The proposed extension is non-trivial and seem to be useful, as demonstrated by the experimental results. However, the initialization algorithm, which is a crucial learning stage, should be described more clearly. Specifically, the relation of the estimation equations (3-5) to Heffny et al. is not straightforward and requires a few intermediate explanations. On the other hand, Section 3 can be shortened. The introduction of the normalization in Equation (1) is a bit confusing as it takes a slightly different form later on.
Two strong aspects of the paper are that initialization algorithm exploits a powerful estimation procedure and the Hilbert embedding provides a rich representation. More generally, exploiting existing approaches to learn dynamical systems is an interesting avenue of research. For example, [Haarjona etal. 2016] proposed construction of RNNs by combining neural networks with Kalman Filter computation graphs.

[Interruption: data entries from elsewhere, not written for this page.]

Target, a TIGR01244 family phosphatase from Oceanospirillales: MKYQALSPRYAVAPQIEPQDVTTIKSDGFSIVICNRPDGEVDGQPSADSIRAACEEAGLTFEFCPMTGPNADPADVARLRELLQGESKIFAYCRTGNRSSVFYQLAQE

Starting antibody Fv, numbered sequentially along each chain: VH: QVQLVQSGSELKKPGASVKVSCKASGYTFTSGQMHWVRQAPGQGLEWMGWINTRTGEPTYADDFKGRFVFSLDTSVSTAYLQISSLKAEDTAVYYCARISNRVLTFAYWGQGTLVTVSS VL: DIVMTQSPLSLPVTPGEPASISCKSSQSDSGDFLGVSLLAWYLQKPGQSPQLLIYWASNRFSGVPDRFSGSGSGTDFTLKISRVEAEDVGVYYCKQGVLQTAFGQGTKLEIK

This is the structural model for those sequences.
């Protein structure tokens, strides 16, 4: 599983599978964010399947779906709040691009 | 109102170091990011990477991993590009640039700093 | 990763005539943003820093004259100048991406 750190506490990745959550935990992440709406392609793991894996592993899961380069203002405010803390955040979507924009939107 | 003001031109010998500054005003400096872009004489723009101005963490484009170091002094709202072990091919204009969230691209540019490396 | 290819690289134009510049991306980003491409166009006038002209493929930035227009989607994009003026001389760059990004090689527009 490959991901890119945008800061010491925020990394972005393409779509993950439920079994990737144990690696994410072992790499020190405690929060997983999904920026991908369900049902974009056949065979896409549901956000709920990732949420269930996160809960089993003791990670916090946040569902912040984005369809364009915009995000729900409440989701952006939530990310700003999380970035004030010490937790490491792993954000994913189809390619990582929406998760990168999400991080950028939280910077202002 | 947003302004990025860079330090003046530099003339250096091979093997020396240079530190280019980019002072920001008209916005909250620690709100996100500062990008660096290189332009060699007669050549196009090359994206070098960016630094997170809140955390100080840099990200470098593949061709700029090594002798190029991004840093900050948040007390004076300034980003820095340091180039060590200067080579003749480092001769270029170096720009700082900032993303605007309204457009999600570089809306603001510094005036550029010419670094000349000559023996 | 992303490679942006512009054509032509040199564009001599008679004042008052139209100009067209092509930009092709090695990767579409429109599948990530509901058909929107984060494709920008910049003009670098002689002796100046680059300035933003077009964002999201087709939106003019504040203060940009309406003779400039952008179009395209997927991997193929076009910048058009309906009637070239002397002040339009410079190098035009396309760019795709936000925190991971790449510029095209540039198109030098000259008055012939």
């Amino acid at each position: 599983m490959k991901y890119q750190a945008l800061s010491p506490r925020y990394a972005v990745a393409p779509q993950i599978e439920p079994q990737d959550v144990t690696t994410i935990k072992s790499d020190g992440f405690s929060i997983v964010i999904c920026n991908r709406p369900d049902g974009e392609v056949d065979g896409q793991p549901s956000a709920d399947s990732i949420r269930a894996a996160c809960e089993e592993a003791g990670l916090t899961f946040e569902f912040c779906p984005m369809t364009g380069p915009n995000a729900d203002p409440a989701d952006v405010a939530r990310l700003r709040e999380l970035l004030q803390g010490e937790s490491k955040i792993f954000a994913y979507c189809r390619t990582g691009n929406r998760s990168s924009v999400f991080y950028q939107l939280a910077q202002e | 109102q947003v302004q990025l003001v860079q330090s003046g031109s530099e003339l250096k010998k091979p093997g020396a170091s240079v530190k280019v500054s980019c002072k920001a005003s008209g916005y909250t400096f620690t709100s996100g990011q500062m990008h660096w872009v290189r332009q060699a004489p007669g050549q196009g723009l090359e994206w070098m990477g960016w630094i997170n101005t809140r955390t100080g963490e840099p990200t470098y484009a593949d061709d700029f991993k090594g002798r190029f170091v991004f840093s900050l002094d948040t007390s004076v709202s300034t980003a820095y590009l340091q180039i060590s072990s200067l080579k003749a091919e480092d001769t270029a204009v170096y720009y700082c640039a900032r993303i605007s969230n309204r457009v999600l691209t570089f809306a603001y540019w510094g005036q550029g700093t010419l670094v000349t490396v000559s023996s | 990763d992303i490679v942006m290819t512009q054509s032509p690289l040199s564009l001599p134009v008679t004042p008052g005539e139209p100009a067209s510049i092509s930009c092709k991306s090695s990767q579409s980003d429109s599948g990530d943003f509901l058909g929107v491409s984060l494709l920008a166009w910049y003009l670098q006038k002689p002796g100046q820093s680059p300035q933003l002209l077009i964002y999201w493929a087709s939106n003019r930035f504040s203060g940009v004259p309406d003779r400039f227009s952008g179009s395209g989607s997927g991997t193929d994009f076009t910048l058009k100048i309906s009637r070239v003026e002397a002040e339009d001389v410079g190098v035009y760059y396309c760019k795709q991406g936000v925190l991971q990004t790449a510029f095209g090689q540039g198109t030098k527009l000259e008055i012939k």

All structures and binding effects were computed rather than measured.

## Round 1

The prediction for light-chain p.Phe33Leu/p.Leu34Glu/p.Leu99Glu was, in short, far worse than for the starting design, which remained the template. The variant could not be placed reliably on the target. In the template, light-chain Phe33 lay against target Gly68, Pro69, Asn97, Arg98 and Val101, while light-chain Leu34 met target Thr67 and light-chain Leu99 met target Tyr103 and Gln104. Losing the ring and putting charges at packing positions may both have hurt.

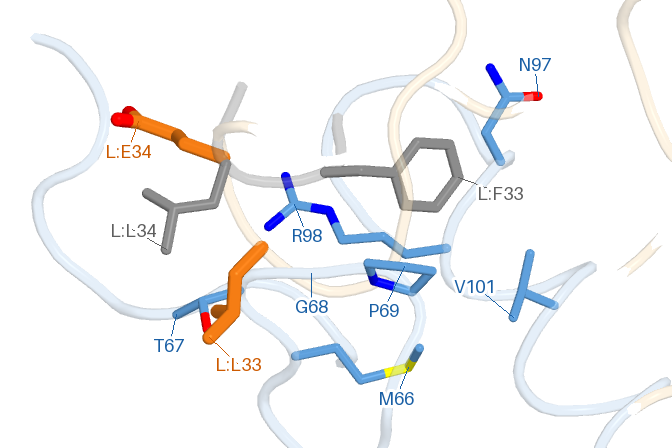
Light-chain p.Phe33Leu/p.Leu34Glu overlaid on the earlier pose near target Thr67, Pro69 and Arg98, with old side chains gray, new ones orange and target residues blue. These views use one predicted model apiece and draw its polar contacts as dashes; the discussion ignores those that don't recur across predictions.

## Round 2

In the experimental section, can the authors specify what kernels have been used?
It would be interesting to elaborate on the added value of additional layers. The experiments show the added value of two-layer models with respect to a one-layer in terms of test performance measure. Is this added value achieved immediately after initialization, or only after applying BPTT? Does the second layer improve by making the features richer? Does the second stage regression learn the residuals of the first one.
Minor comments and typos:
- Figures are too small
- Line 206: delete one ‘the’
Ref:
Haarjona etal. 2016, Backprop KF: Learning Discriminative Deterministic State Estimators
Reviewer 3
The authors study the well known Predictive State Representation problem and introduce a new neural network based architecture for tackling this problem. They discuss pros and cons of Bayesian approaches while mentioning the power and drawbacks of RNN based setting. Later, they propose a new procedure which tries to exploit the power of both settings.
The paper is fairly readable and managed in a good way while covering many pieces.
The used techniques are theoretically well studied in the literature and the authors provide a good intuition for their proposal.
There are 3 minor things I like to see in the paper. It would be interesting to have the computation complexity of the initialization. It would be good to cite this paper "Tensor Regression Networks" https://arxiv.org/pdf/1707.08308.pdf which uses the tensor contraction as a core of deep learning process.
You use "can be " two times in the abstract.